GAZA CITY - A three-day Gaza truce collapsed only hours after it began Friday as Israel pounded Palestinian militants in apparent response to renewed rocket fire, jeopardising international efforts for a durable ceasefire.
The skies over Gaza initially fell silent after the humanitarian truce announced overnight by US Secretary of State John Kerry, the longest of several agreed since the conflict broke out on July 8.
It gave a brief respite to people in the battered strip from fighting that has killed nearly 1,500 on the Palestinian side, mostly civilians, and 61 Israeli soldiers and three civilians on the other.
But within hours air raid sirens warning of rocket fire were heard on the Israeli side of the border, and heavy artillery shelling renewed in the southern city of Rafah, killing at least 27 people and injuring 100 more, medics said.
AFP correspondents said there appeared to be fierce fighting ongoing in the vicinity of Rafah, and medics had trouble retrieving the dead and wounded.
The army warned residents of the city to remain in their homes.
"The residents of Rafah must stay in their houses. The army is pursuing terrorist elements in Rafah," a voice message sent to cellphones of Gaza residents said.
Kerry had said earlier that once the ceasefire was under way, Israeli and Palestinian representatives, including from Hamas, would begin talks in Cairo on a more durable truce.
The ceasefire was a joint US-UN initiative and would give civilians "a much needed reprieve", the top US diplomat said in New Delhi.
"This is a respite, a moment of opportunity -- not an end. It's not a solution," he warned, saying Israeli forces would remain inside Gaza and to carry out "defensive" operations to destroy tunnels used to attack its territory.
But a few hours after the truce began at 0500 GMT, Israel accused Hamas and other Gaza militants of "flagrantly violating" the ceasefire.
"Once again the terror organisations in Gaza flagrantly violating the ceasefire to which they committed themselves, this time to the US Secretary of State and the UN Secretary General," Prime Minister Benjamin Netanyahu's office said, without pointing to a specific incident.
- Brief calm -
Israeli tank and air fire killed 14 Palestinians in Gaza prior to Friday's ceasefire deadline, and the army said five of its soldiers died in mortar fire near the border with the Palestinian coastal enclave.

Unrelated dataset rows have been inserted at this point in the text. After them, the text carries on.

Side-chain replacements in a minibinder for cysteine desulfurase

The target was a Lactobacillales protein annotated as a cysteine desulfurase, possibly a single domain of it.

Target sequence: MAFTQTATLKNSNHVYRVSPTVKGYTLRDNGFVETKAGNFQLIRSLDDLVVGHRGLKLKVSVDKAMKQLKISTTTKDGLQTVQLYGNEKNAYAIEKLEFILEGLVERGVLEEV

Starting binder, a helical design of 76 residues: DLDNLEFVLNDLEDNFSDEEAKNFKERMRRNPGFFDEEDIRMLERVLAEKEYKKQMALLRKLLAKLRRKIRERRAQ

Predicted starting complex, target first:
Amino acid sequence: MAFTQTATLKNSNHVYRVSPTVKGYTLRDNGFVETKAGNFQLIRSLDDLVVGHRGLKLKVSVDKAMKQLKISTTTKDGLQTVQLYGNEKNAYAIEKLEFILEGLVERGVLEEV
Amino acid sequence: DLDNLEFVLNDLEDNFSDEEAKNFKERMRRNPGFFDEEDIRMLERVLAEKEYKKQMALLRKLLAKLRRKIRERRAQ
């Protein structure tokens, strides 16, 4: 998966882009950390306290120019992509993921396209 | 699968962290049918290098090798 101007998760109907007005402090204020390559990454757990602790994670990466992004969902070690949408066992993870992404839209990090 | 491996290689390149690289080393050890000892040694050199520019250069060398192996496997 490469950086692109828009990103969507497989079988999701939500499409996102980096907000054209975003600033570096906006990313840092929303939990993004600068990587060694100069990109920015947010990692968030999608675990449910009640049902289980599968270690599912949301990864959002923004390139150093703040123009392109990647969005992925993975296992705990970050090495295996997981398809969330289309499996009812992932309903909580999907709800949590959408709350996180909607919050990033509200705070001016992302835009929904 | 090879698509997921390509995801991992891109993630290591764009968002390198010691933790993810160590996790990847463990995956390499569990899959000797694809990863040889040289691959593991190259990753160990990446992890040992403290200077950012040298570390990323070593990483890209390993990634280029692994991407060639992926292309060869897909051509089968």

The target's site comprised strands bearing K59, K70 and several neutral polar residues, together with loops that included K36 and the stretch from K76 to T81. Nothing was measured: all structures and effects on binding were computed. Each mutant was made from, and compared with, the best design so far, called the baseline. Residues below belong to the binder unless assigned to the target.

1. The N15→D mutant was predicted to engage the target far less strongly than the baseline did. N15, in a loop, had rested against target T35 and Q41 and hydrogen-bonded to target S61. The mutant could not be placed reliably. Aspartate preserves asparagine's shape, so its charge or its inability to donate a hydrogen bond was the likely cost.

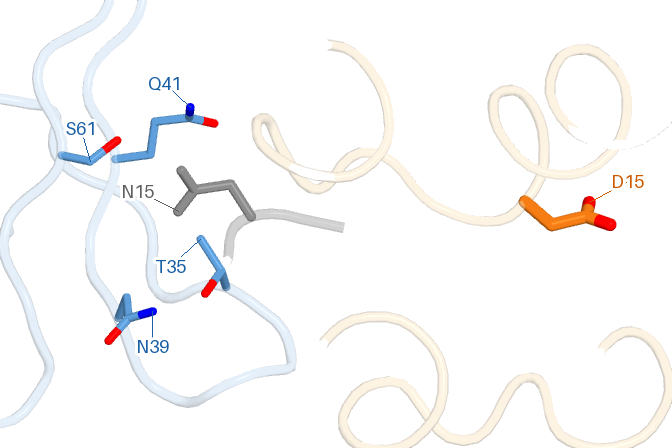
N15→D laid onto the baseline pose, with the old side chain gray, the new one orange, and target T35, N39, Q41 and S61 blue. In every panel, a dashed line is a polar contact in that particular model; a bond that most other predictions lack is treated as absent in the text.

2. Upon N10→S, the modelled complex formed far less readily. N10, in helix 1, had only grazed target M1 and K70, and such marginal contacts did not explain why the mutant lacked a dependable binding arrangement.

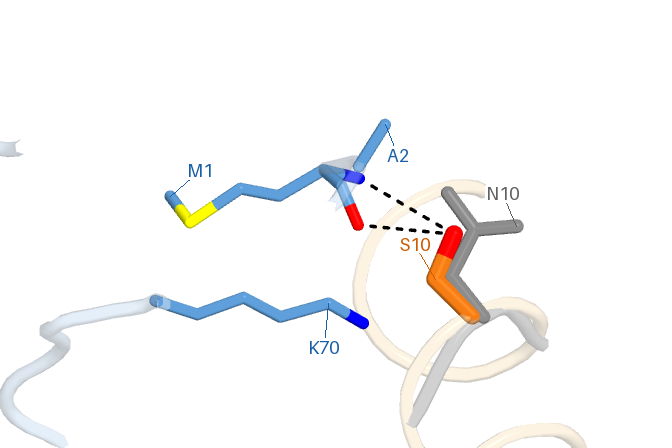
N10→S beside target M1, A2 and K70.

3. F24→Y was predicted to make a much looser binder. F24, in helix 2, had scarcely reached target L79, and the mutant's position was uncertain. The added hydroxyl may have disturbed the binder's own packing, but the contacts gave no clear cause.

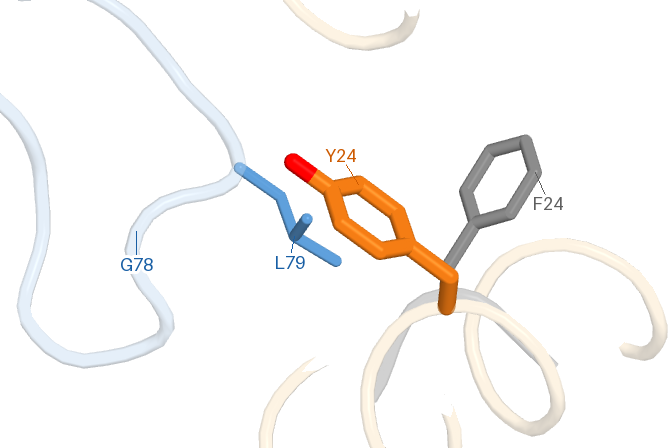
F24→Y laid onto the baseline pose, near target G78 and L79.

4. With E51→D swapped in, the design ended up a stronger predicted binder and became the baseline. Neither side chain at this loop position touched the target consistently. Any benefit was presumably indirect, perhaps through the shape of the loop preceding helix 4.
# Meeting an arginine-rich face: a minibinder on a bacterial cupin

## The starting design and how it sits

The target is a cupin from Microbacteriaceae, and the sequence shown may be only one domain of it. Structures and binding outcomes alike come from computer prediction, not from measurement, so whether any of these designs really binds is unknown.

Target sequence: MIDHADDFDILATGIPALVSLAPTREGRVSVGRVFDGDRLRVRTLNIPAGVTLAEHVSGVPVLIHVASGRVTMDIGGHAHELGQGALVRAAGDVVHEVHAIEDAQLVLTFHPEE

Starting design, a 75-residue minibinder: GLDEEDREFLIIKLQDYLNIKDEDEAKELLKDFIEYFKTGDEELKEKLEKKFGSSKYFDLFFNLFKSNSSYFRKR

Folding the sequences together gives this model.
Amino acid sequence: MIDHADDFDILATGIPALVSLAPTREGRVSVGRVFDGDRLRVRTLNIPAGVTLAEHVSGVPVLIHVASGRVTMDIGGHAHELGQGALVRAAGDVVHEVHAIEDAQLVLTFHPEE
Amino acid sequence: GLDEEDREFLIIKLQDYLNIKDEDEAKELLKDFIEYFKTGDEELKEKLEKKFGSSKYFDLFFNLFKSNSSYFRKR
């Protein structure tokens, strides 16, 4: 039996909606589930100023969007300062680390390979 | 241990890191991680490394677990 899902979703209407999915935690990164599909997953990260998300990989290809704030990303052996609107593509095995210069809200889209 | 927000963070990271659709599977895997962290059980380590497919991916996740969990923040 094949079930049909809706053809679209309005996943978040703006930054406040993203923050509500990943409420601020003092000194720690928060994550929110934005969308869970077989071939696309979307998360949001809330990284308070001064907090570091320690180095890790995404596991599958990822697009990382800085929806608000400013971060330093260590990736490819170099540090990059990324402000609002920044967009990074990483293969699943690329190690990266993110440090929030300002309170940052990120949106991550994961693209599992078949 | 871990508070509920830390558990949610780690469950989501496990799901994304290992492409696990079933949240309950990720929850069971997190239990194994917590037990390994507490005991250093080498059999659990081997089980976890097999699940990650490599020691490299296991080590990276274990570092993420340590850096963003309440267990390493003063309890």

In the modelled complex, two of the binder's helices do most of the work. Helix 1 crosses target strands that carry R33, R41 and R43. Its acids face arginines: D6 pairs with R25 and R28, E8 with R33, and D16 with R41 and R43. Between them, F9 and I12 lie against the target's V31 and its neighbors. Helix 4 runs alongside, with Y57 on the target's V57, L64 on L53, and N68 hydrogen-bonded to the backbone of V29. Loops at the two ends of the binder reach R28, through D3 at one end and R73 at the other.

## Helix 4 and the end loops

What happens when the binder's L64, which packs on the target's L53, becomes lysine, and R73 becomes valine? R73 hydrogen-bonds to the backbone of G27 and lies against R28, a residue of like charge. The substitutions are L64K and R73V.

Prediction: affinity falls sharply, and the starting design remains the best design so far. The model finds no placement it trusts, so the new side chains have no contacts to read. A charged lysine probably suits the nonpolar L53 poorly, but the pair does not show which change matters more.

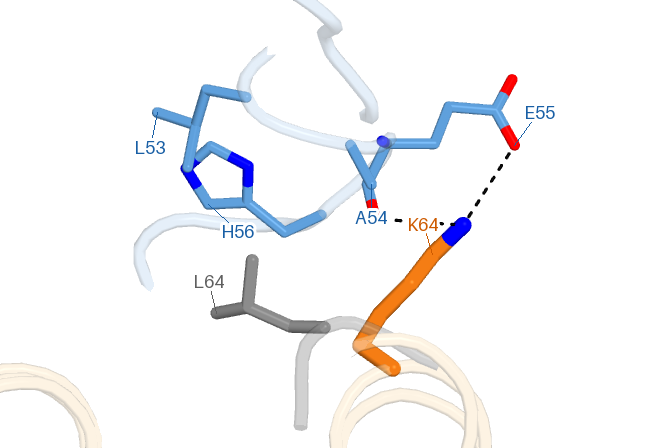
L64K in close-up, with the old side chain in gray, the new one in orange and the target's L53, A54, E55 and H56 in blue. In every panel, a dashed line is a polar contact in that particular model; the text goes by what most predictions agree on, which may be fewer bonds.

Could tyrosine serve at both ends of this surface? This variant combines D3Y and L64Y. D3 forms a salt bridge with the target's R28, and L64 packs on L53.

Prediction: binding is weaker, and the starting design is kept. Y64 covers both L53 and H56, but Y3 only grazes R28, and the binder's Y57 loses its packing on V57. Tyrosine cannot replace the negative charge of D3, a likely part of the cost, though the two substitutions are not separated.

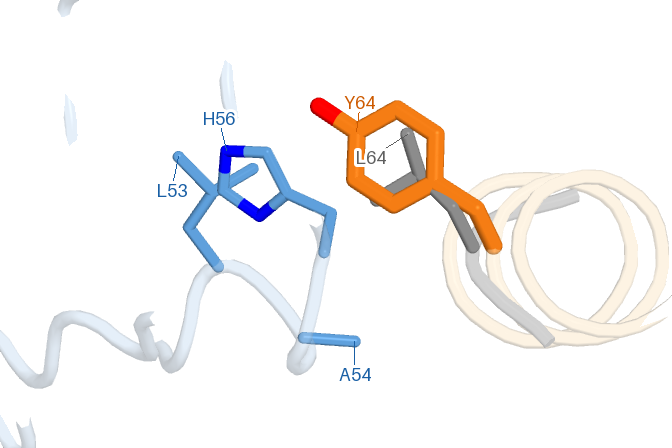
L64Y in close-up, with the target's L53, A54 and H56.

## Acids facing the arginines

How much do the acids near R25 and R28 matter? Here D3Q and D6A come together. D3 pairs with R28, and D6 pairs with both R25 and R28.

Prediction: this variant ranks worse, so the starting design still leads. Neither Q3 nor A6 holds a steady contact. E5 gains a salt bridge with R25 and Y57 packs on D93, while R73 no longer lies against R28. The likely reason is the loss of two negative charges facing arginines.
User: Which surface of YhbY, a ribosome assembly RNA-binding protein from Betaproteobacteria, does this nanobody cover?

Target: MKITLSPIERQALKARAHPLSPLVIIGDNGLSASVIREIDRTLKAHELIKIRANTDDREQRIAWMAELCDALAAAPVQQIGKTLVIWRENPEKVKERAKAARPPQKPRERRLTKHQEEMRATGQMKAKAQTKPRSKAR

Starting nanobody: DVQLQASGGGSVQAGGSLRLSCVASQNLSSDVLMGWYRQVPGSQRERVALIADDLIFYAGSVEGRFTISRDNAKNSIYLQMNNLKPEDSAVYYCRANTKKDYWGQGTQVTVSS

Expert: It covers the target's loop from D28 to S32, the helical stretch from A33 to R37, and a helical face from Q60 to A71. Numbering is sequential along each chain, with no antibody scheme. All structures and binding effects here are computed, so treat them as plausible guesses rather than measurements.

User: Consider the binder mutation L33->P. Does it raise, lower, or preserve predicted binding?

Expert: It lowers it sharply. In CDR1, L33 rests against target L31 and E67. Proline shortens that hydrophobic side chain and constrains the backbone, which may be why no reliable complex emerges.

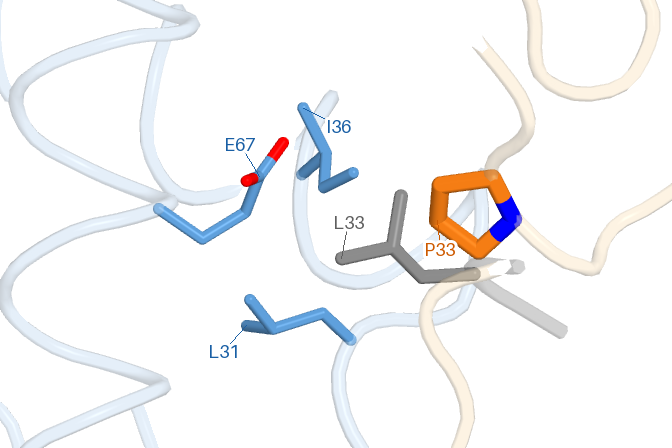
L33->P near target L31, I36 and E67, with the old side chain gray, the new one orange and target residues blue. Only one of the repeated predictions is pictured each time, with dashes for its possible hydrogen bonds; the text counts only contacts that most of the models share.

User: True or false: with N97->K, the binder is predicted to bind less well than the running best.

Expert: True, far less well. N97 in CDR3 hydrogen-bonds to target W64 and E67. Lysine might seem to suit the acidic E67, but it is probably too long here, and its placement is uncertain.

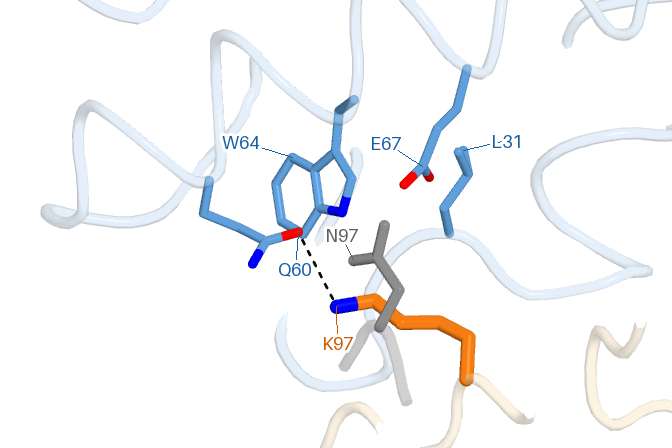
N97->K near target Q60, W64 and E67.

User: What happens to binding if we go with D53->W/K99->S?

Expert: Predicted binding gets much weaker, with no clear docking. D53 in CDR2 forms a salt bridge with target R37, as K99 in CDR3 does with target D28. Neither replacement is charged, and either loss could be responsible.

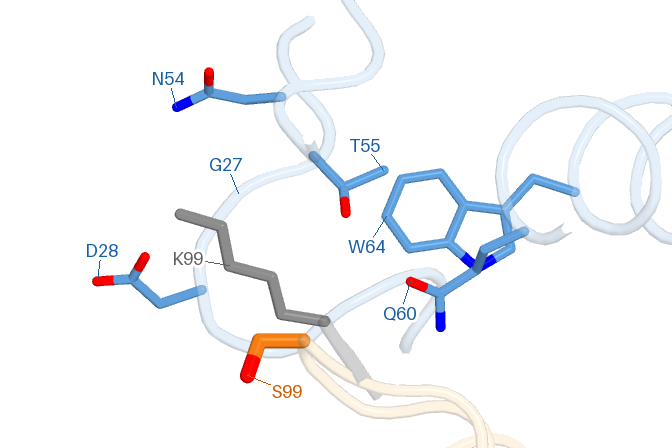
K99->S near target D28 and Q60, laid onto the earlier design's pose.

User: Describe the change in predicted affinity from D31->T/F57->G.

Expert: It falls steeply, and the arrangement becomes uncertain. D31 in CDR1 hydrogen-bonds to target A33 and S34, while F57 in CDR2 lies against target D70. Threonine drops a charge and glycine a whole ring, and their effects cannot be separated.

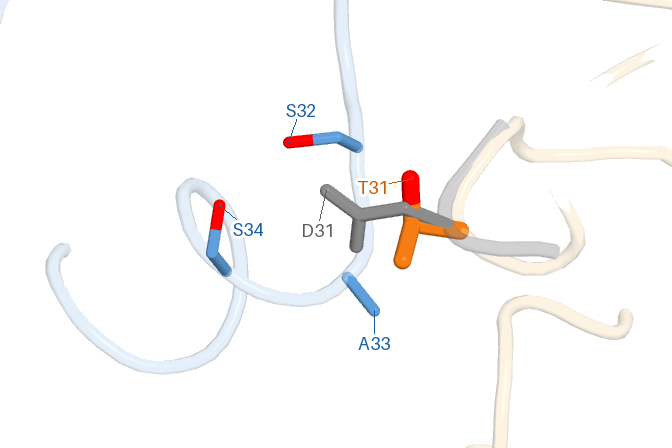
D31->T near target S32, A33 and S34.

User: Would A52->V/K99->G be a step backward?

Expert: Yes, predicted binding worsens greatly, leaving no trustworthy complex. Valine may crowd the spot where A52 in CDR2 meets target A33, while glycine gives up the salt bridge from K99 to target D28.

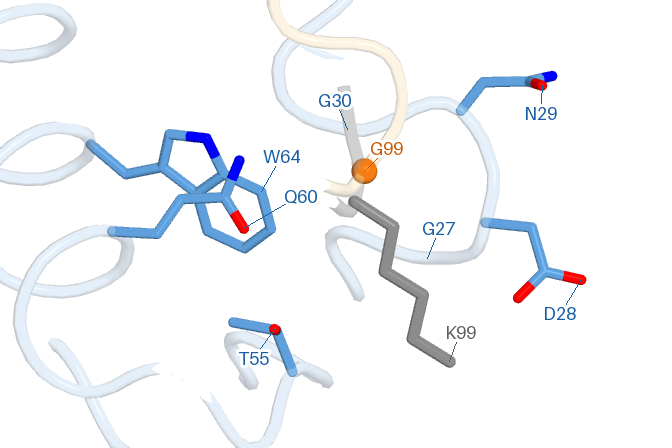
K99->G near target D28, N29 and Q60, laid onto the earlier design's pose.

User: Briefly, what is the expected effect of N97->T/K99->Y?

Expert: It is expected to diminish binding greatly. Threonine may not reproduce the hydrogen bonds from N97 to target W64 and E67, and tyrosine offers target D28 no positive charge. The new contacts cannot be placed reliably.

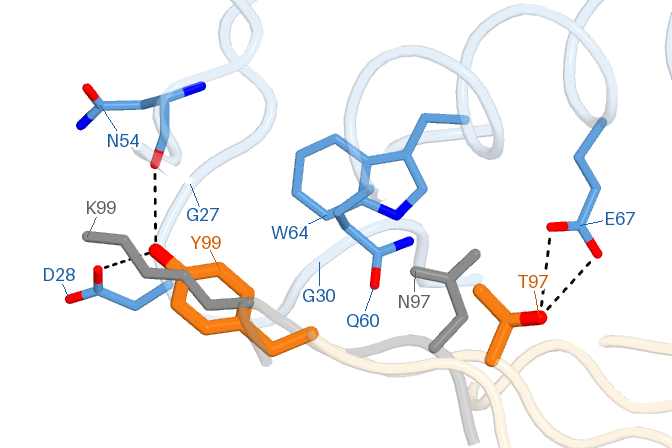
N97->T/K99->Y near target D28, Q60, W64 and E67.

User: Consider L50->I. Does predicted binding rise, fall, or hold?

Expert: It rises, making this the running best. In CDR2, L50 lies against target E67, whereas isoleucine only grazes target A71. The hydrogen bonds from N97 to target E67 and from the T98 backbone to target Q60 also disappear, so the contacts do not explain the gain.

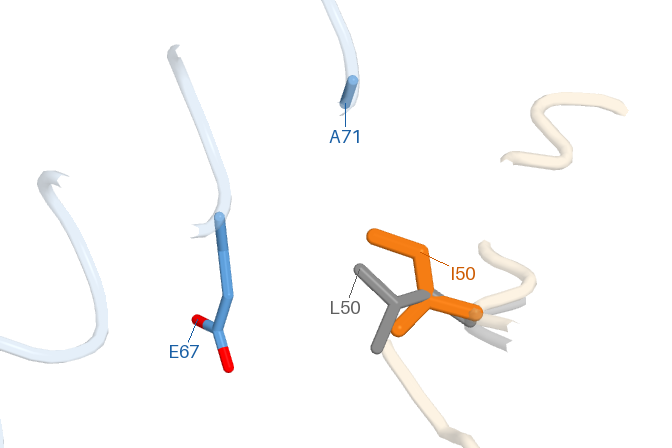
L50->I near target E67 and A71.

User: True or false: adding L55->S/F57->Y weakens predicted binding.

While the ceasefire had been accepted in the name of all militant groups by Hamas, the main power in Gaza, the Islamist movement stressed it was dependent on Israel reciprocating.
Both Hamas and Israel issued statements saying they accepted the 72-hour humanitarian truce.
Hamas allies Turkey and Qatar welcomed the ceasefire, as did British Foreign Secretary Philip Hammond.
"We should now redouble our efforts and leave no stone unturned, to ensure this is a lasting and durable ceasefire to make way for substantial discussions to resolve the underlying issues on both sides," said Hammond.
Only minutes before the deadline, Palestinians had continued to fire rockets into southern Israel, with five brought down by missile defences, army radio said.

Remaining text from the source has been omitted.